NSF Postdoctoral Fellowship in Biology FY 2012

2012 财年 NSF 生物学博士后奖学金

• 批准号: 1202882
• 负责人: Sarah Evans
• 金额: $ 12.3万
• 依托单位: Evans Sarah E
• 依托单位国家: 美国
• 项目类别: Fellowship Award
• 财政年份: 2012
• 资助国家: 美国
• 起止时间: 2012-10-01 至 2014-09-30
• 项目状态: 已结题
• 来源: https://www.nsf.gov/awardsearch/showAward?AWD_ID=1202882&HistoricalAwards=false
• 关键词: NSF; Postdoctoral; Fellowship; Biology; FY

Quantifying microbial memory and its influence on ecosystem time lags using Bayesian modelingEcosystems do not respond instantaneously to environmental change, but rather possess a "memory" of past conditions. This memory alters the magnitude and timescale of an ecosystem's response to climate stress. Therefore, a lack of understanding of what controls ecosystem memory could contribute to inaccurate predictions of climate patterns and biogeochemical dynamics. Microbial communities control carbon and nitrogen (biogeochemical) cycling in the soil. Contrary to previous assumptions, recent evidence shows that microbial communities themselves possess a memory that could contribute to ecosystem responses. However, microbial memory has not been explicitly quantified, or assessed as a possible mechanism contributing to ecosystem memory. The aim of this project is: to develop a model framework to examine the magnitude and timescale of microbial memory; to determine the importance of this microbial mechanism in predicting lags in soil gas flux; and to identify the microbial traits (physiology or community composition) that are best linked to the larger scale functions they mediate. This research couples innovative statistical tools (hierarchical Bayesian modeling) and new biological concepts (microbial memory), bridging conceptual and collaborative gaps between ecology and mathematics. The project will improve the postdoctoral fellow?s statistical skills, broaden the scope of future work, and give the fellow novel tools to analyze large ecological datasets. Results from this project will be widely disseminated through peer-reviewed publications and university-mediated public seminars, and contribute to ecological workshops that introduce life scientists to Bayesian methods.

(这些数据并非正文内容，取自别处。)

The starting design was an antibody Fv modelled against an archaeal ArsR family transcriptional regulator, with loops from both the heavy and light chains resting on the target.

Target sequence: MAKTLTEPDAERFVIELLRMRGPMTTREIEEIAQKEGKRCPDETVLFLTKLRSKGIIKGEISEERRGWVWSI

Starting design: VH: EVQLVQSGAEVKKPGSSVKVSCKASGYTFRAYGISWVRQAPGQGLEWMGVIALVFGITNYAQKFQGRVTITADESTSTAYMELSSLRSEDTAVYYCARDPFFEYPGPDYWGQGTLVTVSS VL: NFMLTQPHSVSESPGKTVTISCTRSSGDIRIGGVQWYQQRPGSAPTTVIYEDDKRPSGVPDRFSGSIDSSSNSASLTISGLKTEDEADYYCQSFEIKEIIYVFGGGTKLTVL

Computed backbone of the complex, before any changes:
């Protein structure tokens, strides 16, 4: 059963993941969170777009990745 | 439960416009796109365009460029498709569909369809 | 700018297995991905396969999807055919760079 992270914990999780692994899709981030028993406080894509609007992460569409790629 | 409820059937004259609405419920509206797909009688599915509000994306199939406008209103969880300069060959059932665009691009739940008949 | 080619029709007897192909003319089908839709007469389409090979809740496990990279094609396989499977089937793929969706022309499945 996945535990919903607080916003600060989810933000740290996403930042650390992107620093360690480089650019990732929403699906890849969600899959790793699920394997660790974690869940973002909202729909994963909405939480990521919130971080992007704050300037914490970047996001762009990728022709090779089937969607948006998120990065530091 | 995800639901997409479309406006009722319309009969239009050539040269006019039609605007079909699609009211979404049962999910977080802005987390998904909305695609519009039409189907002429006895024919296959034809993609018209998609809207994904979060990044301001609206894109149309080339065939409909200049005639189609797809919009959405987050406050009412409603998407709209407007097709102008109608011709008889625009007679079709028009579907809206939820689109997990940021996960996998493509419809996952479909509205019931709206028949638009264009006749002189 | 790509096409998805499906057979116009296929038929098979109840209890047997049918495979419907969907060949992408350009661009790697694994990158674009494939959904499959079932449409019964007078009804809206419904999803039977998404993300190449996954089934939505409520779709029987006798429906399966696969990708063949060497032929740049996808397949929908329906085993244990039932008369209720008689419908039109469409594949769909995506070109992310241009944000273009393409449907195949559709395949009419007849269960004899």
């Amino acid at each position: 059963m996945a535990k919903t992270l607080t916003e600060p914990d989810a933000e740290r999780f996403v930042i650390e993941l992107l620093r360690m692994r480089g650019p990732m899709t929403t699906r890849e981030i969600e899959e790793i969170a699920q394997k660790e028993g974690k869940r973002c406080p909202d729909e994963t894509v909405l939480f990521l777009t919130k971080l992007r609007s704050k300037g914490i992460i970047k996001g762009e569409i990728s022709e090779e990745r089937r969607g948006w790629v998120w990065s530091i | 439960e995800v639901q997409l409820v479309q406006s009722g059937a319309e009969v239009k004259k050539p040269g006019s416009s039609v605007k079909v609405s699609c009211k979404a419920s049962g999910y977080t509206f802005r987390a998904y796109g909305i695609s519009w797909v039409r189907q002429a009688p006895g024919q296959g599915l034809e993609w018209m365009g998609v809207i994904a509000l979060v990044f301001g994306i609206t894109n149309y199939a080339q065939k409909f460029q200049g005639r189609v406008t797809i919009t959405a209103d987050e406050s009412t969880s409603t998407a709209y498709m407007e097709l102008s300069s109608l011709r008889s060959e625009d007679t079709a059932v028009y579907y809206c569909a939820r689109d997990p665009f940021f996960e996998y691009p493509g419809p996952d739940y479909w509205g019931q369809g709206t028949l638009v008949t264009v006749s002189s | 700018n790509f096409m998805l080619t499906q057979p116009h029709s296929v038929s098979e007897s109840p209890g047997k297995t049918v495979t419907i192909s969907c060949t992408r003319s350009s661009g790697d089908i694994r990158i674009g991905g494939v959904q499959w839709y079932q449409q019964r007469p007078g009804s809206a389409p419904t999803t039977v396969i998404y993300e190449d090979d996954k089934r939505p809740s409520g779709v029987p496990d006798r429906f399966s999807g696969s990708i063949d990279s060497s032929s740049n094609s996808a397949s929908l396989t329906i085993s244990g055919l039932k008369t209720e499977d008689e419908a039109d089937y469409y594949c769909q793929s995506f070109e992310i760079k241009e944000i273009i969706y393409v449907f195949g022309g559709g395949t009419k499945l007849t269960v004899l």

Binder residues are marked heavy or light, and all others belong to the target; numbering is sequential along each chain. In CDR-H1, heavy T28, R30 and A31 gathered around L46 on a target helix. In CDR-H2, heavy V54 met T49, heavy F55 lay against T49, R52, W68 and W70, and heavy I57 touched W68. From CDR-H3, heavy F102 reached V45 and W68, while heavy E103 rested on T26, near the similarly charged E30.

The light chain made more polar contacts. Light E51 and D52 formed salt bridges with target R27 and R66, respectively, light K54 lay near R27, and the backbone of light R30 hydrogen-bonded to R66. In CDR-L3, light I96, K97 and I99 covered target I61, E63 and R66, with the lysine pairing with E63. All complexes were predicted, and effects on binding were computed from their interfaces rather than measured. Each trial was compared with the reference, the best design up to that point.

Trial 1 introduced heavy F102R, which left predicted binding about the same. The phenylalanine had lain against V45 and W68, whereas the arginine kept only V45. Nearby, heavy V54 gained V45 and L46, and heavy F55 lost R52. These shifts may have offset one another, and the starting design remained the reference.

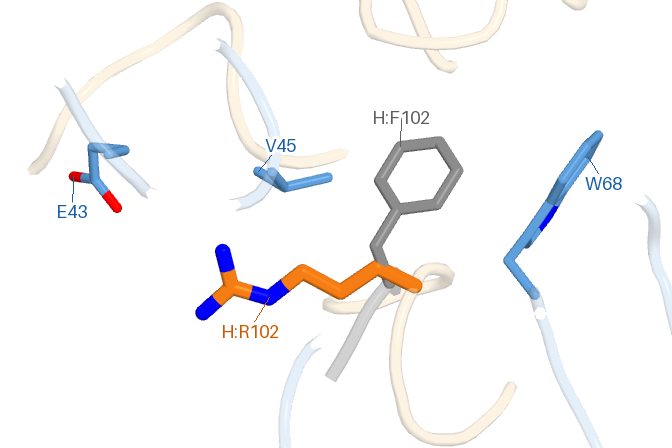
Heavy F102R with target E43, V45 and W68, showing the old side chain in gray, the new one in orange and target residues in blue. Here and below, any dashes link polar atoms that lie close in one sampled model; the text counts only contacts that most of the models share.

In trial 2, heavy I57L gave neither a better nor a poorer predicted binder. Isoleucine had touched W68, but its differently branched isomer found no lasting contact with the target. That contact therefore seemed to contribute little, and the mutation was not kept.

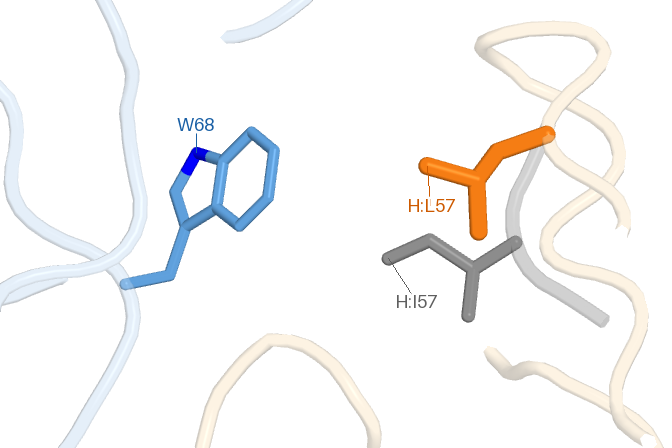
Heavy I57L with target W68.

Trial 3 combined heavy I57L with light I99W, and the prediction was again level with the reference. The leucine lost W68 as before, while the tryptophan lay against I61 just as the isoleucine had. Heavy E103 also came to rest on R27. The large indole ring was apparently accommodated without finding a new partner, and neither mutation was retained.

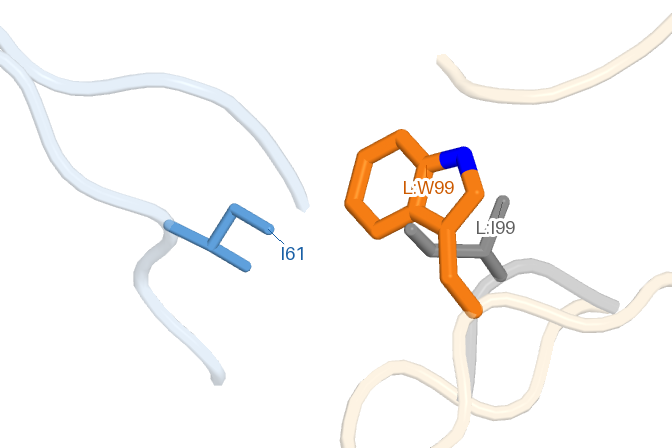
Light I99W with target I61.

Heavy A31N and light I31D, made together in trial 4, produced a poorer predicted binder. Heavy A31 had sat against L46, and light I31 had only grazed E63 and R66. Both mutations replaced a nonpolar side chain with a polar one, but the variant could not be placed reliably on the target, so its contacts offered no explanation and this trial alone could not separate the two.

使用贝叶斯模型量化微生物记忆及其对生态系统时滞的影响生态系统不会对环境变化做出即时反应，而是对过去的条件具有“记忆”。这种记忆改变了生态系统对气候压力反应的程度和时间尺度。因此，对控制生态系统记忆的因素缺乏了解可能会导致气候模式和生物地球化学动态的预测不准确。微生物群落控制着土壤中的碳和氮（地球化学）循环。与以前的假设相反，最近的证据表明，微生物群落本身具有记忆，可能有助于生态系统的反应。然而，微生物的记忆还没有被明确量化，或评估作为一个可能的机制，有助于生态系统的记忆。该项目的目的是：开发一个模型框架，以检查微生物记忆的大小和时间尺度;确定这种微生物机制在预测土壤气体通量滞后方面的重要性;并确定与它们介导的更大规模功能最相关的微生物特征（生理学或群落组成）。这项研究结合了创新的统计工具（分层贝叶斯模型）和新的生物学概念（微生物记忆），弥合了生态学和数学之间的概念和合作差距。该项目将提高博士后研究员？的统计技能，拓宽了未来工作的范围，并为研究员提供了分析大型生态数据集的新工具。该项目的成果将通过同行评审的出版物和大学介导的公共研讨会广泛传播，并有助于向生命科学家介绍贝叶斯方法的生态讲习班。